Hadi Kuncoro selaku founder dan CEO PowerCommerce Asia menuturkan bahwa semakin banyak pelaku bisnis rumahan dan UMKM yang mengalihkan bisnis mereka menjadi bisnis digital, terutama di e-commerce. Hal ini karena permintaan kebutuhan masyarakat yang meningkat karena pandemi ini. Terlebih lagi, kecepatan digital seperti media sosial, messenger dan lain sebagainya juga mendukung peralihan ini. 

Tips Berbisnis Melalui Platform Digital

pembiayaan multiguna

Nah, apabila Anda berniat mendapat penghasilan secara online atau mengalihkan bisnis Anda menjadi berbasis digital. Berikut tips yang bisa Anda terapkan agar bisnis Anda bisa meraih keuntungan yang lebih maksimal. 

Manfaatkan Marketplace dan Media Sosial

Untuk meraih pangsa pasar yang lebih luas, Anda bisa memanfaatkan media sosial. Contohnya facebook, twitter, dan aplikasi chatting. Anda juga bisa mendaftarkan produk Anda di marketplace seperti Tokopedia atau Shopee. Proses pendaftarannya cukup mudah dan Anda bisa bertransaksi lebih aman dan nyaman. Dengan adanya marketplace dan media sosial, Anda bisa bertransaksi tanpa terbatas waktu atau jarak. 
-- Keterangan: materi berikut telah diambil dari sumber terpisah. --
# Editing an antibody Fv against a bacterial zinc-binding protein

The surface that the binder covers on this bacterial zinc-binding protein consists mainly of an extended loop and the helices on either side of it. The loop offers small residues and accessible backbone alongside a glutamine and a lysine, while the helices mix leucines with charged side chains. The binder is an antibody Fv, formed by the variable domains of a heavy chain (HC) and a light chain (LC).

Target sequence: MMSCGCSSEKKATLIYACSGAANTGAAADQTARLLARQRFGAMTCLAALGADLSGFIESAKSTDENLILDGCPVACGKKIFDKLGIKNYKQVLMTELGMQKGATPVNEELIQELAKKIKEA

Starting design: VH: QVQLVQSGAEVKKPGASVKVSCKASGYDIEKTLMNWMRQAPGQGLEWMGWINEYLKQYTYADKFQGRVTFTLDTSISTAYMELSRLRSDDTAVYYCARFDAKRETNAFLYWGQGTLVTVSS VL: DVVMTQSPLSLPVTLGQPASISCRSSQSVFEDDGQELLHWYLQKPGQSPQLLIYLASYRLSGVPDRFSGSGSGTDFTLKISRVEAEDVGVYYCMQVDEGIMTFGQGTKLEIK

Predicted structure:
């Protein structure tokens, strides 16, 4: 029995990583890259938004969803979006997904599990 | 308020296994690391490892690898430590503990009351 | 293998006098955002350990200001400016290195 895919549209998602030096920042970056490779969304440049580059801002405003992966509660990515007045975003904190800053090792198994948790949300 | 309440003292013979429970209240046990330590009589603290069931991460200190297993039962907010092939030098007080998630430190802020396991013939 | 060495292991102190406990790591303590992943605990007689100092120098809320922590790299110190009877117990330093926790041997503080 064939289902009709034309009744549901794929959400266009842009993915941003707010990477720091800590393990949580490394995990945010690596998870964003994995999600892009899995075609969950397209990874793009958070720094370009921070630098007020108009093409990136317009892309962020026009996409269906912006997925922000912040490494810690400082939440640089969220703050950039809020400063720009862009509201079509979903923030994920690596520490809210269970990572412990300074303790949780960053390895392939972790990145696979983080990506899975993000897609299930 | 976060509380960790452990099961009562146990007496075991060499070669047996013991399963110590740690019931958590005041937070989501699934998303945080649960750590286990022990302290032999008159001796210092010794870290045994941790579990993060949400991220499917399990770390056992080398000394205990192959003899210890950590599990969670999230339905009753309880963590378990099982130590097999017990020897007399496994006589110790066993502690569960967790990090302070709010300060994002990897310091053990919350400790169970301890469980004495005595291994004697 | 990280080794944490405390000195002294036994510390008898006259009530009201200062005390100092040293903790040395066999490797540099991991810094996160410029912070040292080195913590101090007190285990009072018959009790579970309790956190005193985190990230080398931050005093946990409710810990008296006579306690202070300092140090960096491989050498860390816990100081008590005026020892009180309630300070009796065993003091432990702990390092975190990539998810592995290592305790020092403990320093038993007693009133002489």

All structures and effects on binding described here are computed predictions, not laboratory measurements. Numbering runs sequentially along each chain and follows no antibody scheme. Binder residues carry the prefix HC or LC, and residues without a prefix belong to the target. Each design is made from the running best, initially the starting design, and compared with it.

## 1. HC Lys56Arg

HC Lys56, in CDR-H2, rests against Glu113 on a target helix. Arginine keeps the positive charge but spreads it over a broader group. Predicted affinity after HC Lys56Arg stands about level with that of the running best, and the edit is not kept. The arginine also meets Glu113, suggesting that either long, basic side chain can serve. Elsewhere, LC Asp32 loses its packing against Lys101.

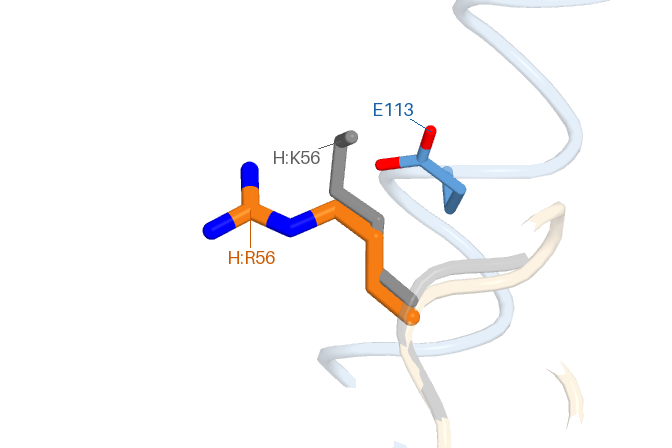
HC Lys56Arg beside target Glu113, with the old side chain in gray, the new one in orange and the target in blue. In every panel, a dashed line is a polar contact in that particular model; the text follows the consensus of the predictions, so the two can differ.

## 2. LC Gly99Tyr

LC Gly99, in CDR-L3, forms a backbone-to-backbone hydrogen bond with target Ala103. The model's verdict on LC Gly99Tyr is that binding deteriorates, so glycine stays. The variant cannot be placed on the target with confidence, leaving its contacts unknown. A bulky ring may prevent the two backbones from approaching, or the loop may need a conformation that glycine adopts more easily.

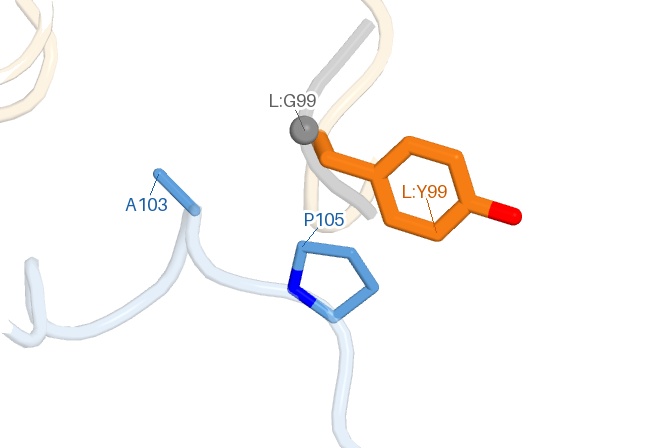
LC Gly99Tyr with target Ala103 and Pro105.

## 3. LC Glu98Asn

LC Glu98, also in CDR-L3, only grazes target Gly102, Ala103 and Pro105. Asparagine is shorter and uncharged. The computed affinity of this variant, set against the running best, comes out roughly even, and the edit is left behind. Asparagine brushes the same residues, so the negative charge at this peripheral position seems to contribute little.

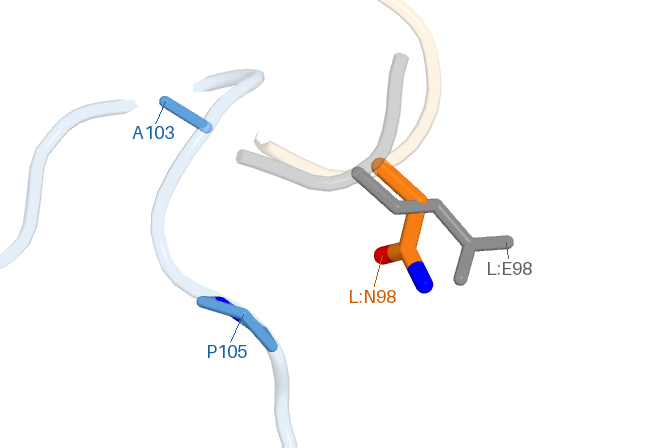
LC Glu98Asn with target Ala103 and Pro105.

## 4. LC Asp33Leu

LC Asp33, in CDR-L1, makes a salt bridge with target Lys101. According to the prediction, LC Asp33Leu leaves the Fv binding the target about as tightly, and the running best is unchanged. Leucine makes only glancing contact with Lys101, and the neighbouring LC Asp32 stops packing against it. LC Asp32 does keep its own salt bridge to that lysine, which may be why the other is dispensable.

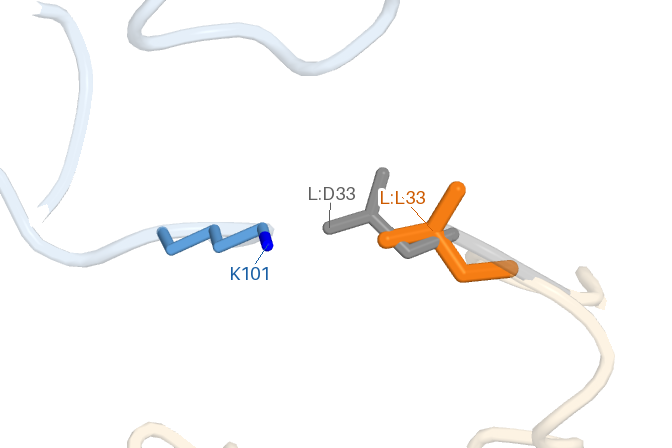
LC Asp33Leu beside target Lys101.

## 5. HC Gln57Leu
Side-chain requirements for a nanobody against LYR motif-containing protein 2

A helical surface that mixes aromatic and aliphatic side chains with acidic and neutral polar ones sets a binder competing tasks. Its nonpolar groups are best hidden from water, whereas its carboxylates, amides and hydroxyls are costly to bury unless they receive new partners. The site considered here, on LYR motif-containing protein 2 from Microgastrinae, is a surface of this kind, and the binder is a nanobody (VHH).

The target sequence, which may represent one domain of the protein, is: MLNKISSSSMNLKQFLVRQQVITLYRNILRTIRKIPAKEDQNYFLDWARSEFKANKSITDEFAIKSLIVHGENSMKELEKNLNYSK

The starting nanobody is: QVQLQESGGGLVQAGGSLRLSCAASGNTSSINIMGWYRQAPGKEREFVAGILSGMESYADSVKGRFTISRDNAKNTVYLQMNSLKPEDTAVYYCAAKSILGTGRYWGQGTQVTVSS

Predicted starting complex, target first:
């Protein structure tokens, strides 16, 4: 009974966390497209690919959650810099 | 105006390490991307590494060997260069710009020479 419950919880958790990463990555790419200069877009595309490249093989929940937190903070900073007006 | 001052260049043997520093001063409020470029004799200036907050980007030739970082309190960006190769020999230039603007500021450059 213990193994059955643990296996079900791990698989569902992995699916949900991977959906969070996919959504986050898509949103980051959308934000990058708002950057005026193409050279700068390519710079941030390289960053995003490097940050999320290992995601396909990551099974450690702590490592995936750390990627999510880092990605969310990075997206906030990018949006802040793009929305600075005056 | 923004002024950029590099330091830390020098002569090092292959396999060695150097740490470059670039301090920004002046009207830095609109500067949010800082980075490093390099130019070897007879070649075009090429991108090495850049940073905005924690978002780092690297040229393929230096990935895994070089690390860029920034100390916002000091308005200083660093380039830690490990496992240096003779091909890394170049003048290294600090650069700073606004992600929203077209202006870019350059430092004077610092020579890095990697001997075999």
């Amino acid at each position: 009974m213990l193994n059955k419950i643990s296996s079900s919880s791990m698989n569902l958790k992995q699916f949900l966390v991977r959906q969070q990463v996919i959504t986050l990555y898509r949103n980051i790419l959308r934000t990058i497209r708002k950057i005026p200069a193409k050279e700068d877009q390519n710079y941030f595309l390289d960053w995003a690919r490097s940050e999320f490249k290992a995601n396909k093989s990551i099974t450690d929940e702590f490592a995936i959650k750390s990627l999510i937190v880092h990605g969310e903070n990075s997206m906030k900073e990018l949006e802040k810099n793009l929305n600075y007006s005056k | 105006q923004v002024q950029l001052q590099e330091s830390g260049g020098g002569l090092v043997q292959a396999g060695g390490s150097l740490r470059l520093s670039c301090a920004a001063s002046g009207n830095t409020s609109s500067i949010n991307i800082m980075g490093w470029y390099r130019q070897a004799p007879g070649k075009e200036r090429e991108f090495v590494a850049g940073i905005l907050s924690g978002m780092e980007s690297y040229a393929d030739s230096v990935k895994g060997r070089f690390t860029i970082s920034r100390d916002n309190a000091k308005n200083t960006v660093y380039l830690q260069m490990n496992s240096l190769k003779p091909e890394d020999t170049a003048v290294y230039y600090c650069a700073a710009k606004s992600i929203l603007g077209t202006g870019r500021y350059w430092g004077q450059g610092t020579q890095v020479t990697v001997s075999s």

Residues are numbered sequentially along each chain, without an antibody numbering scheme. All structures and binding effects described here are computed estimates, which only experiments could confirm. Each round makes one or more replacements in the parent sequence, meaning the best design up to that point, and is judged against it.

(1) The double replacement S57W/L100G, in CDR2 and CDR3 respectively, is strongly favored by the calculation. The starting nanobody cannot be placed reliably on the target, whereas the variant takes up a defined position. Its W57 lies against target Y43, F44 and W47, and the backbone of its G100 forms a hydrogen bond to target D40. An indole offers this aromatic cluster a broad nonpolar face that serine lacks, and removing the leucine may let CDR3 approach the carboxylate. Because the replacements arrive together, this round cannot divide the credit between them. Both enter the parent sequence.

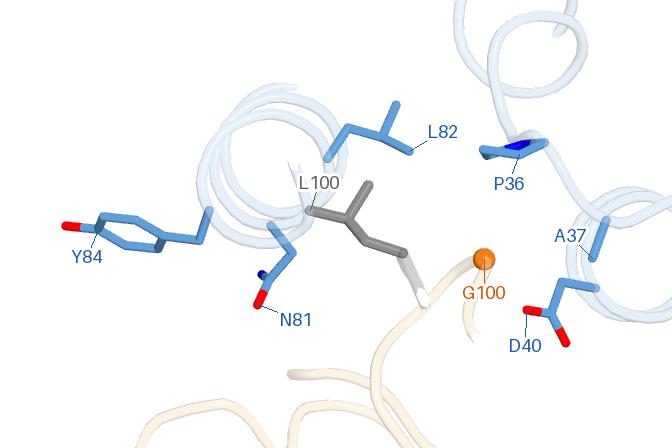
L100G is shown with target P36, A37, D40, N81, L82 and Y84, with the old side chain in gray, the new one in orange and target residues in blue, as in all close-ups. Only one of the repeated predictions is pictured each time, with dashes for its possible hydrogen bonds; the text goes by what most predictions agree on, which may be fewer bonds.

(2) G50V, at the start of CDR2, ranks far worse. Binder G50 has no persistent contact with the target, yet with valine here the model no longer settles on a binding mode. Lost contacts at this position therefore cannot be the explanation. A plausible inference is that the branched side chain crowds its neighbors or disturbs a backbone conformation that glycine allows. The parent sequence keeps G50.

Pahami Perilaku Konsumen Anda

Melalui platform digital, Anda juga bisa memahami perilaku konsumen Anda. Contohnya apa yang mereka butuhkan, tren barang yang sedang populer, dan lain sebagainya. Anda bisa melihat apa yang diinginkan konsumen Anda melalui forum atau media sosial. Tentunya, kebutuhan yang dicari oleh masyarakat meningkat, mengingat dalam pandemi ini banyak kebutuhan yang harus disediakan untuk tinggal di rumah. 

Nah, semoga tips diatas dapat membantu Anda untuk berbisnis melalui platform digital, ya.